Anksiyete Krizi Olan Birine Ne Yaparlardı?
Steve Rogers
Bir anksiyete krizi geçirseydin, seninle bulutların gökyüzünde nasıl hareket ettiğini, bu ışıkta manzaranın ne kadar güzel göründüğü hakkında konuşurdu, "Kuşları duyabiliyor musun, (y/n)?" Steve sizi doğaya bağlı tutardı. İzin verirsen, elini tutardı, elini omzuna koyardı, seni güvende tutardı ve kafandaki düşüncelerde kaybolmazdın.
Thor Odinson
Tam olarak ne yapacağını bilemediği için yardım etme konusunda en iyisi olmazdı. Ancak sana Asgard'dan, dokuz diyardan bahsederdi.
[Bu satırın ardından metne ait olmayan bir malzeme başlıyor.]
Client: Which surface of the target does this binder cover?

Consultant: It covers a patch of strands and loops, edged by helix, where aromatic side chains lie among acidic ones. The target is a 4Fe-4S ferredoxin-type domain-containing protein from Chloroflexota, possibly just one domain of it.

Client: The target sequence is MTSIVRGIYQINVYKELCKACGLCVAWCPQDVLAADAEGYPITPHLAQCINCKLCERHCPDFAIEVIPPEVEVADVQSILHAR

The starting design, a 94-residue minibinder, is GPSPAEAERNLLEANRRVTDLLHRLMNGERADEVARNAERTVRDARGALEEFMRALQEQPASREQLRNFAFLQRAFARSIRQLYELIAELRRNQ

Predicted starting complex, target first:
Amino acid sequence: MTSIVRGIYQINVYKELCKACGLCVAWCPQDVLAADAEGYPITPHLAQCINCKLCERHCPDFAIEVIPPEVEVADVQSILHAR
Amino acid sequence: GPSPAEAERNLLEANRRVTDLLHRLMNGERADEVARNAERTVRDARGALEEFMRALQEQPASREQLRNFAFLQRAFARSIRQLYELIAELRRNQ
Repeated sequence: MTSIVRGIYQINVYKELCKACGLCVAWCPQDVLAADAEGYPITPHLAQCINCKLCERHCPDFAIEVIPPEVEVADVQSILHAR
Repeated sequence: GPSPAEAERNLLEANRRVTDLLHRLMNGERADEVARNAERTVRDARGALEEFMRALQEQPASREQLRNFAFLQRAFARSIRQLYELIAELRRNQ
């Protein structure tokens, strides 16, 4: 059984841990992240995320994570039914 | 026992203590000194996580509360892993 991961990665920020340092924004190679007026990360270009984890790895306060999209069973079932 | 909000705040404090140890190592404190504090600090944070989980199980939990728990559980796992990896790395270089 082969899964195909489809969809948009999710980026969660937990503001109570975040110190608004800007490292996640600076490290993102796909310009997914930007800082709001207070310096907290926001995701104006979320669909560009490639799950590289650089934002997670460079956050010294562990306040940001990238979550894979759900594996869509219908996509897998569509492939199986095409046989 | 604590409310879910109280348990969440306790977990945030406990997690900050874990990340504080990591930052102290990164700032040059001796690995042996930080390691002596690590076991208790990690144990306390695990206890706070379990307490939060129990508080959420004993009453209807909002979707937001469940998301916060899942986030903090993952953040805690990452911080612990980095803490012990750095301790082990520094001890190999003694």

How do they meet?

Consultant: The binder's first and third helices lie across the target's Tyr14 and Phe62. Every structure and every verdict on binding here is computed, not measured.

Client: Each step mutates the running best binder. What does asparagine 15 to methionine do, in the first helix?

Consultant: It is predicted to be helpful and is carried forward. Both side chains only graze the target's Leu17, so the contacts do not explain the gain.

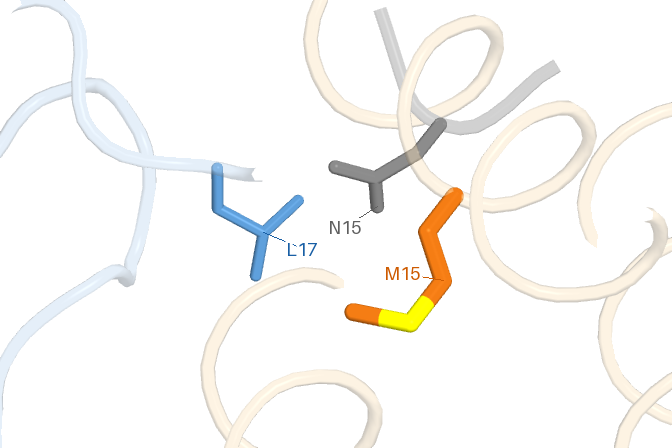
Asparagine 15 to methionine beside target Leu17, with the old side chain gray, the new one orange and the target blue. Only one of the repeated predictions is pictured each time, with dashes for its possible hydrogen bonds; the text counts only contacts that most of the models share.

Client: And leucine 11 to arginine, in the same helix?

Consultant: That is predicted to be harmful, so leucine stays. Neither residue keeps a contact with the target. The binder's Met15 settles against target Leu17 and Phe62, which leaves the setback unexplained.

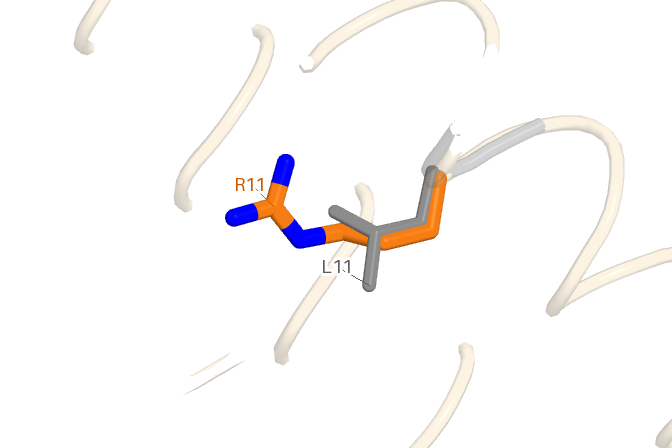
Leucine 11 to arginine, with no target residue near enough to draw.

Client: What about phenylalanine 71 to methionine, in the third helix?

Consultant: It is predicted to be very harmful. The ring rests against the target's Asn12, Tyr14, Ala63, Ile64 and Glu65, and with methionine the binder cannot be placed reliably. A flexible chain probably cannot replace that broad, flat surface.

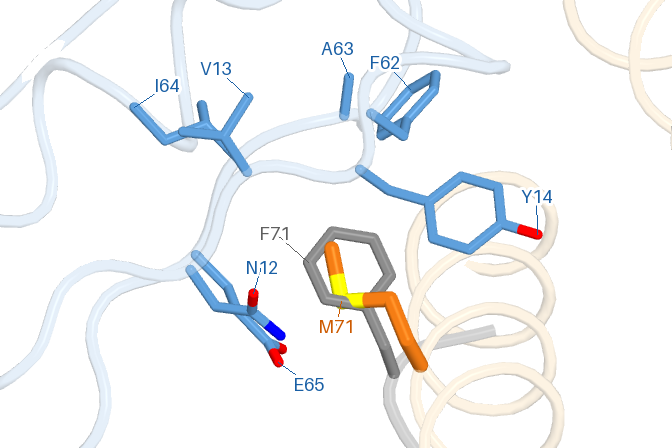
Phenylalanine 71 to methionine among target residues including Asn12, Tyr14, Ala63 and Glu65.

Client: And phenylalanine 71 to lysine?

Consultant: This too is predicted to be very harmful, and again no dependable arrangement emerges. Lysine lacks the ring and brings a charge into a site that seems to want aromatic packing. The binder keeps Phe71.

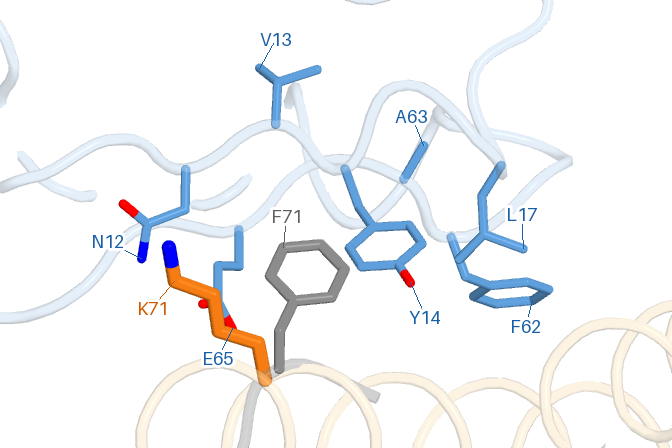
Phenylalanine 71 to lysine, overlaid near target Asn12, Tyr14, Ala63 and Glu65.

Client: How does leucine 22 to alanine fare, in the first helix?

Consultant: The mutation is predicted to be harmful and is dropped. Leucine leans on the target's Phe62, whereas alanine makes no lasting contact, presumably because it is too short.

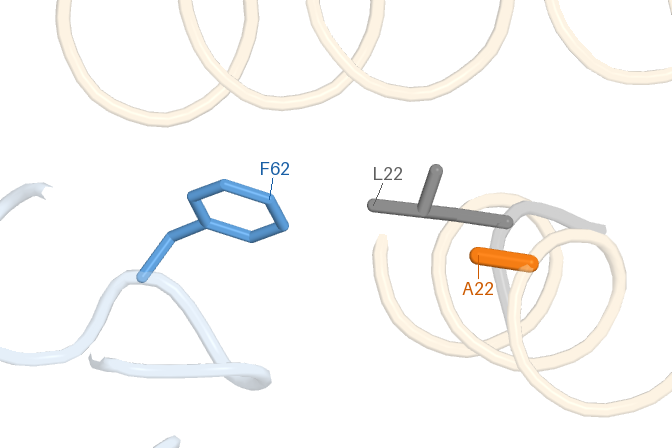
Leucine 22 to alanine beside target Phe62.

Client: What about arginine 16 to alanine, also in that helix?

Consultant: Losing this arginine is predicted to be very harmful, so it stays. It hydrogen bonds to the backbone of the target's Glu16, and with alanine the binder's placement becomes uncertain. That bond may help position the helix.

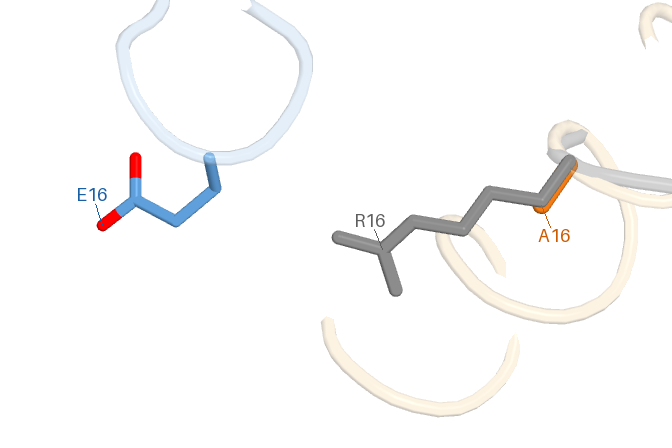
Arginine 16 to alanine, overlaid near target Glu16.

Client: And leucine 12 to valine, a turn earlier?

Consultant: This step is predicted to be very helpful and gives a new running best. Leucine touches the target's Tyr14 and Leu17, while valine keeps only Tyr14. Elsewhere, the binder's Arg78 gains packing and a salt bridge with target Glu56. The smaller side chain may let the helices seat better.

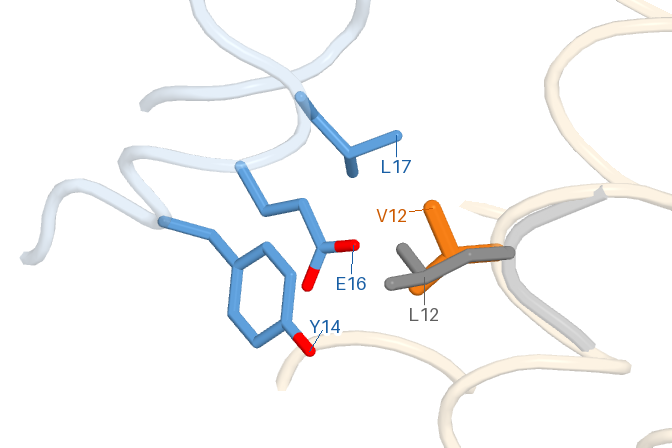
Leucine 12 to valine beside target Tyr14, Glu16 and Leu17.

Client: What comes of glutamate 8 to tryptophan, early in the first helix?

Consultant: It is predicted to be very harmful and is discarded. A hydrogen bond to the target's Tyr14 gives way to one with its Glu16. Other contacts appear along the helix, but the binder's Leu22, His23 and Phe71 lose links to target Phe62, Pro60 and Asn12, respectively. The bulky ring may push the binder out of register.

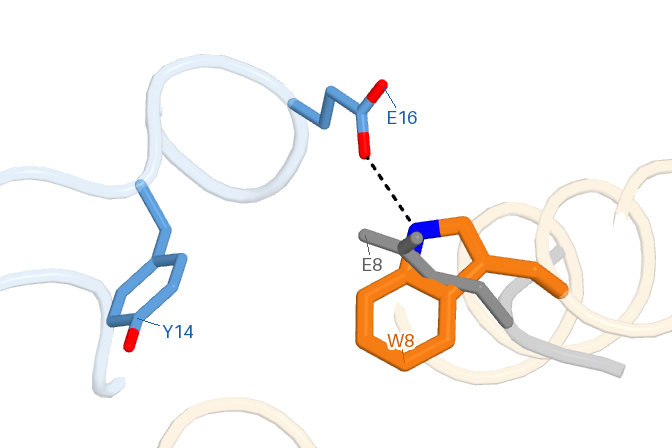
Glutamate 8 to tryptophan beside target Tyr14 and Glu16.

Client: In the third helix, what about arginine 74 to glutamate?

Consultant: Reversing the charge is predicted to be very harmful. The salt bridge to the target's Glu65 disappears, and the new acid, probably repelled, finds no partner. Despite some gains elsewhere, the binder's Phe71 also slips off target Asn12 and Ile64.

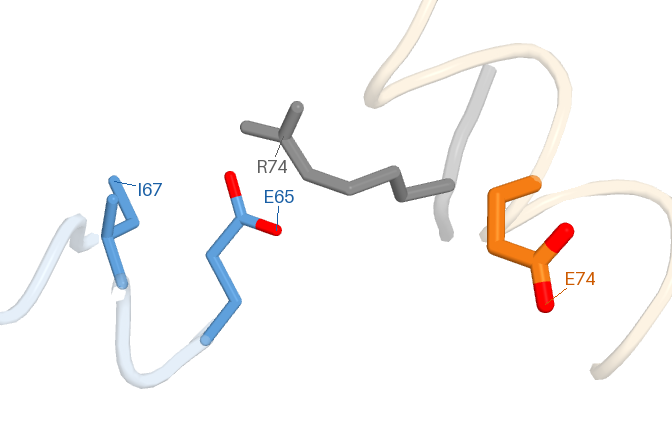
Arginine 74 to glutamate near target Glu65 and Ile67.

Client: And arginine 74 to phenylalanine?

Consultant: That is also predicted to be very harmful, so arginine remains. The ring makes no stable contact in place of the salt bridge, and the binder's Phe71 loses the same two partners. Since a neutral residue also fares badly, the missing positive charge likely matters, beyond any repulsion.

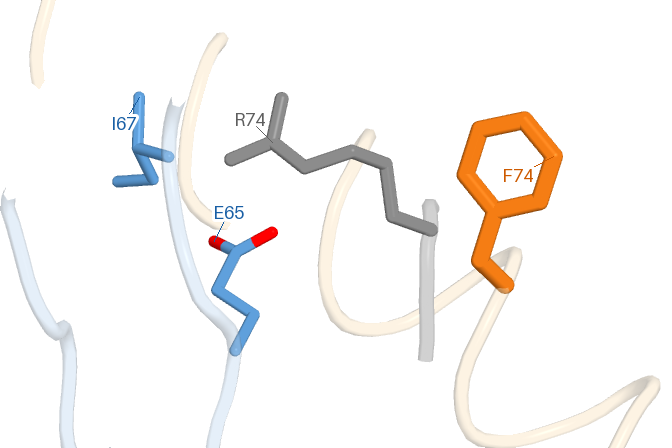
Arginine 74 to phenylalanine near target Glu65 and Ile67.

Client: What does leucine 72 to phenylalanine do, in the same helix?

Alfheim'daki şampanya kaynaklarında suyun ne kadar harika göründüğüne dair güzel hikayeler, Muspelheim'daki sonsuz ateşler hakkında. Her zaman mükemmel bir dikkat dağıtıcı olan peri masalları gibi hikayeler. Ve bir gün seni oraya götüreceğine söz verirdi.
Loki Laufeyson
Dikkatini dağıtmak için sihir kullanırdı. Güzel buz çiçeklerinin, kalelerin, dikkatinizi dağıtacak her şeyin görüntülerini yaratırdı. Loki'nin bu kadar umursadığını görmek sana garip gelebilirdi, ama gerçekten seni öyle görmeye dayanamıyordu. Böylece seni sakinleştirebileceğini düşünüyordu.
Natasha Romanoff
Bazen Bruce için yaptığı gibi, dokunarak seni sakinleştirirdi. Yalnız olsaydınız, bazen yalnız olmasanız bile, özellikle kötü bir anksiyete atağı olduğunu söylersen size şarkı söylerdi.
Clint Barton
Sana sarılırdı. Çenesini başının üstüne dayayarak seni kollarında tutardı ve bir ritim içinde birlikte hafifçe ileri geri sallanırdınız. "Tamam. Biliyorum. Biliyorum." diye fısıldardı. Titreme durana kadar seni biraz daha tutardı ve sonra sana gülümser, harika olduğunu söyler, buna inandığından emin olur ve sonra gitmene izin verirdi.
Wanda Maximoff
Anksiyete atağınızı tetikleyen veya seni endişelendiren her neyse sizi durdurmaya veya uzaklaştırmaya çalışırdı. Sana karşı çok koruyucu olurdu ve seni sakinleştirmek için elinden gelen her şeyi yapardı. Ona izin verirsen ve başka bir yol göremezse, aklını karıştırarak seni sakinleştirirdi. Ancak genellikle endişeli hissettiğin günlerde seninle yemek pişirirdi. Çok fazla kek ve kurabiye yapardın ve karnın ağrıyana kadar gülerdin.
Sam Wilson
Sana hep iyi olduğunu hatırlatırdı . Sıradan bir sohbette bile, "Hey (y/n), bir içki ister misin? iyisin değil mi? Bu arada gayet iyisin." Senin gülümsediğini görmek onu her zaman gülümsetirdi. Ayrıca sizi birçok şeye davet ederdi. Gelmek istemiyorsan sorun olmadığını, bahane üretmene gerek olmadığını söylerdi.
Tony Stark
Elbette seni anlardı. İyi olduğundan emin olmak için her zaman seni kontrol ederdi. Ne zaman bir hatırlatmaya ihtiyacın olduğunu düşünse, sana harika olduğunu söylerdi, seni güldürmeye çalışırdı.
Bucky Barnes
Anlardı ama sana farklı bir şekilde yardım ederdi. Bir molaya ihtiyacın olduğunu hissettiğinde sessizce seninle otururdu. Oturup sana hikayeler anlatırdı, sadece Steve'e anlattığı hikayeler. Üzgün, komik, hatta yürek parçalayıcı olurdu. Ama Bucky'nin yumuşak sesini duymak ve başparmağının elinizin arkasında hafifçe okşadığını hissetmek seni her zaman sakinleştirirdi. Gözyaşlarını ve titreyen dudağını saklamak için ellerinle yüzünü kapattığında, Bucky alnını senin alnına yaslar ve sana usulca fısıldardı. Size tekrar tekrar sorun olmadığını söylerdi. Sana sürekli harika olduğunu söyler, herkesin seni neden sevdiğini hatırlatırdı.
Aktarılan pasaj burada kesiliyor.